How Contributions Are Structured
- Regular users (₹20/month): 64.65% of the base fund
- HNIs (₹100/month): 0.12%, small because most HNIs are land or real-estate rich but cash-poor.
- UHNWIs (₹1,00,000/month): 35.24%, leveraging their liquidity-heavy share portfolios.
This three-tiered model ensures that while the masses form the backbone, the ultra-wealthy contribute proportionately more, making the pool equitable yet sustainable.
Executive summary
Core idea: Every non-BPL telecom subscriber pays a mandatory ₹20 per month into a ring‑fenced national social fund.
An additional ₹5 per month service fee (for infrastructure and a Platinum reserve) is collected; any surplus from that fee flows into the fund.

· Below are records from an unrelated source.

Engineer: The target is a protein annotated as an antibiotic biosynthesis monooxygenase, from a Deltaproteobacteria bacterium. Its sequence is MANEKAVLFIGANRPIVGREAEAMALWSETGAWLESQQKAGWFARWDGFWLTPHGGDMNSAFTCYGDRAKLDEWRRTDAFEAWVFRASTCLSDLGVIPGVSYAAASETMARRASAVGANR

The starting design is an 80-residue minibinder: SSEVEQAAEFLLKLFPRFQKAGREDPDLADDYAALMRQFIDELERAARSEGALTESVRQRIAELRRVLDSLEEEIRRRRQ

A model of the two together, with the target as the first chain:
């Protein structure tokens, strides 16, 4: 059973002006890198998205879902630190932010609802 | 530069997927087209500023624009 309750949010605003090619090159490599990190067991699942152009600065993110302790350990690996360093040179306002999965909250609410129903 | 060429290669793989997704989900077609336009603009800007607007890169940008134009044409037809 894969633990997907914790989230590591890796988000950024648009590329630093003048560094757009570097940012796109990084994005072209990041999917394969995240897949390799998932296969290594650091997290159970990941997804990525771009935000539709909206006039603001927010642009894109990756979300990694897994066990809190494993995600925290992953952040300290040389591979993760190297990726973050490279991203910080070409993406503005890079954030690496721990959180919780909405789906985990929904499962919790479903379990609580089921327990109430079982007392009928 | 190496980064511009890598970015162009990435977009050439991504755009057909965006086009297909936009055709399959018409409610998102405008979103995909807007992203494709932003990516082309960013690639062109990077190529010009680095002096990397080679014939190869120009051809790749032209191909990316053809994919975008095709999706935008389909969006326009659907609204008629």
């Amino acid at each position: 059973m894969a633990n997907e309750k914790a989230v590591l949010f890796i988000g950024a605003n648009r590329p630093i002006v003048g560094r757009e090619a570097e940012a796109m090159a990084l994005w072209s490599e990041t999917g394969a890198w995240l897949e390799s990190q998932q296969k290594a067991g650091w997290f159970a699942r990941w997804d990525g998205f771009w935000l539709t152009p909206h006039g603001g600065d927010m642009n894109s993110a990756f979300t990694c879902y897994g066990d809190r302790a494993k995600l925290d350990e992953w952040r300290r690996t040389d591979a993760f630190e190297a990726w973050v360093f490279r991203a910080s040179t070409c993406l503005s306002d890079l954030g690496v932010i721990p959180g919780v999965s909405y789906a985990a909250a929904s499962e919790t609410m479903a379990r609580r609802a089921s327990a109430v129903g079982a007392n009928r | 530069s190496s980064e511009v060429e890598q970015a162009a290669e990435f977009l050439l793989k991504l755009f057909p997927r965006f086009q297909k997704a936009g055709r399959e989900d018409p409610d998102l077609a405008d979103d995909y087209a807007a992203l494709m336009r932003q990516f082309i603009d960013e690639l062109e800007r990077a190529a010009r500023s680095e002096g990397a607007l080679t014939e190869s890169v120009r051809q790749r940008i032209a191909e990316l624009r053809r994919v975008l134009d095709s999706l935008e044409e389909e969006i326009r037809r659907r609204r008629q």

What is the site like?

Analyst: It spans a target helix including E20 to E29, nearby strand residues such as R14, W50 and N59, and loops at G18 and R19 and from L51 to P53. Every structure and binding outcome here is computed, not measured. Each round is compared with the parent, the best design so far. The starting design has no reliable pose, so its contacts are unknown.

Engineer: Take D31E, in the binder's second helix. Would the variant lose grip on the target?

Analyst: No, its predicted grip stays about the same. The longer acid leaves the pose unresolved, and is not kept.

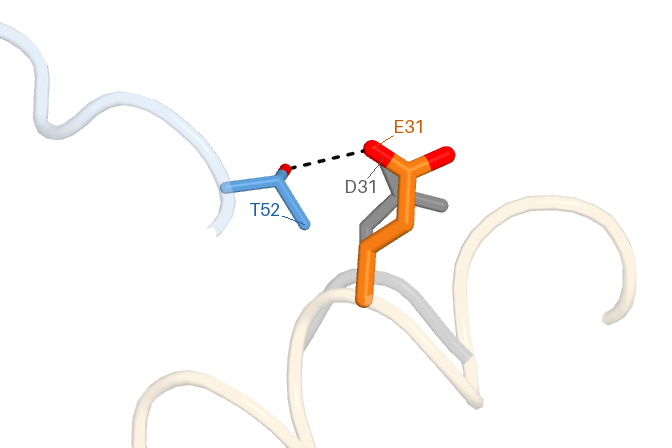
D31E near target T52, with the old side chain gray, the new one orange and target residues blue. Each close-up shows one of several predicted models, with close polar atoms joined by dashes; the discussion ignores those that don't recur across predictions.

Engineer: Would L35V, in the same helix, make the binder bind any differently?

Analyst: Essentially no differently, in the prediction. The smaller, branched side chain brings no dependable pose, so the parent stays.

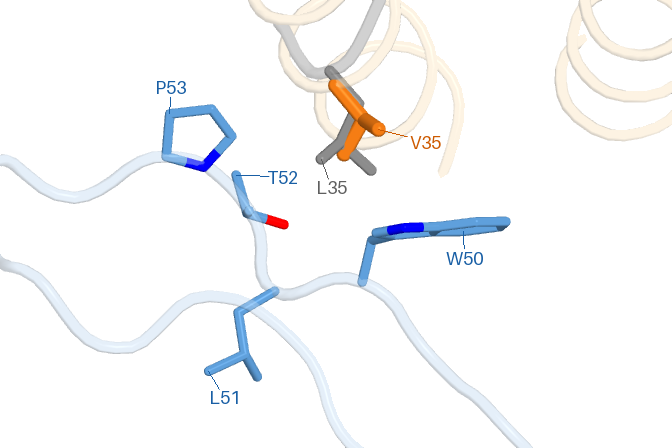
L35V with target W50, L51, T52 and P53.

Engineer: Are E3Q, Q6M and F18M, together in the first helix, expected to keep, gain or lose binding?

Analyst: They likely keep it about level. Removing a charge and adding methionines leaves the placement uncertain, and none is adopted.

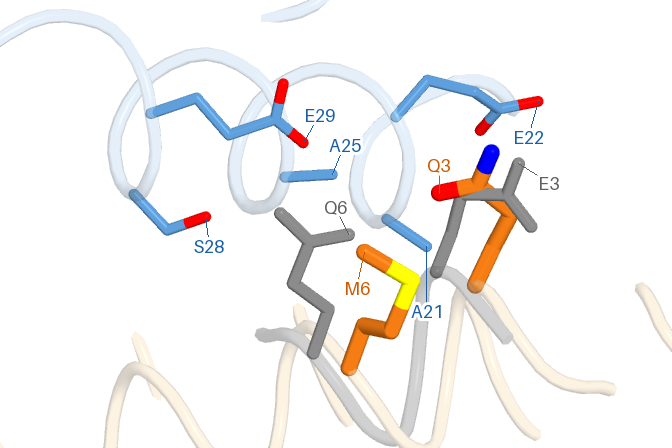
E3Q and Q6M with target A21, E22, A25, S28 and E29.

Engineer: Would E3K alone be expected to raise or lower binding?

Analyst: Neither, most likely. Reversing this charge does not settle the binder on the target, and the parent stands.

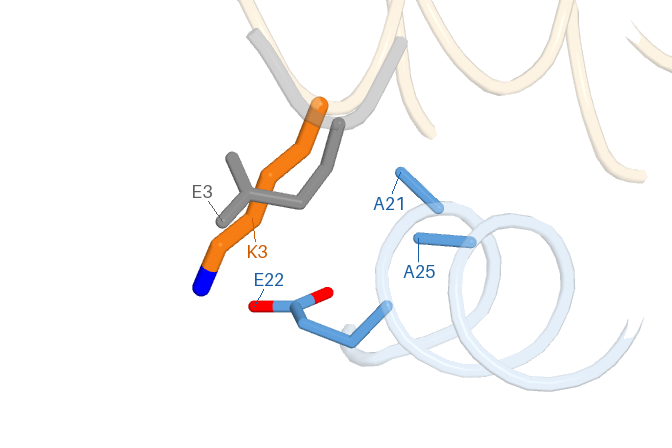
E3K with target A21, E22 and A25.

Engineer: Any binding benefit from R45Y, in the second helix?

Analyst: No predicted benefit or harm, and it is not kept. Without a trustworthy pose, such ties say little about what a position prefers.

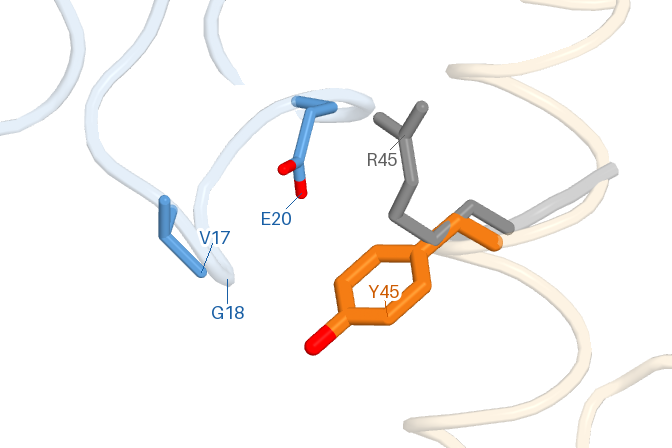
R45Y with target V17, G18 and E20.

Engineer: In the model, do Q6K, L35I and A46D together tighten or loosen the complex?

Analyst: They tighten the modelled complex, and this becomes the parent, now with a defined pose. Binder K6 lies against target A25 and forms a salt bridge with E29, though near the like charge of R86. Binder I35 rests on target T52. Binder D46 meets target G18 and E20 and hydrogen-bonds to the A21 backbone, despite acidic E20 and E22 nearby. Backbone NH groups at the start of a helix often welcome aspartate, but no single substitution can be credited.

Tiered contributions: Regular users (₹20), HNIs (₹100), UHNWIs (₹1,00,000) — with regular and UHNWIs providing a large share of the pool.
Platinum Plan: guarantees 14% of the target for eligible health fundraisings; if short, the platform can bridge via the reserve and, if needed, government-backed guarantees that enable concessional bank loans but charges 4% of funds raised
Fund shape: a floating, liquid pool; mandatory base contributions ensure predictable annual capital.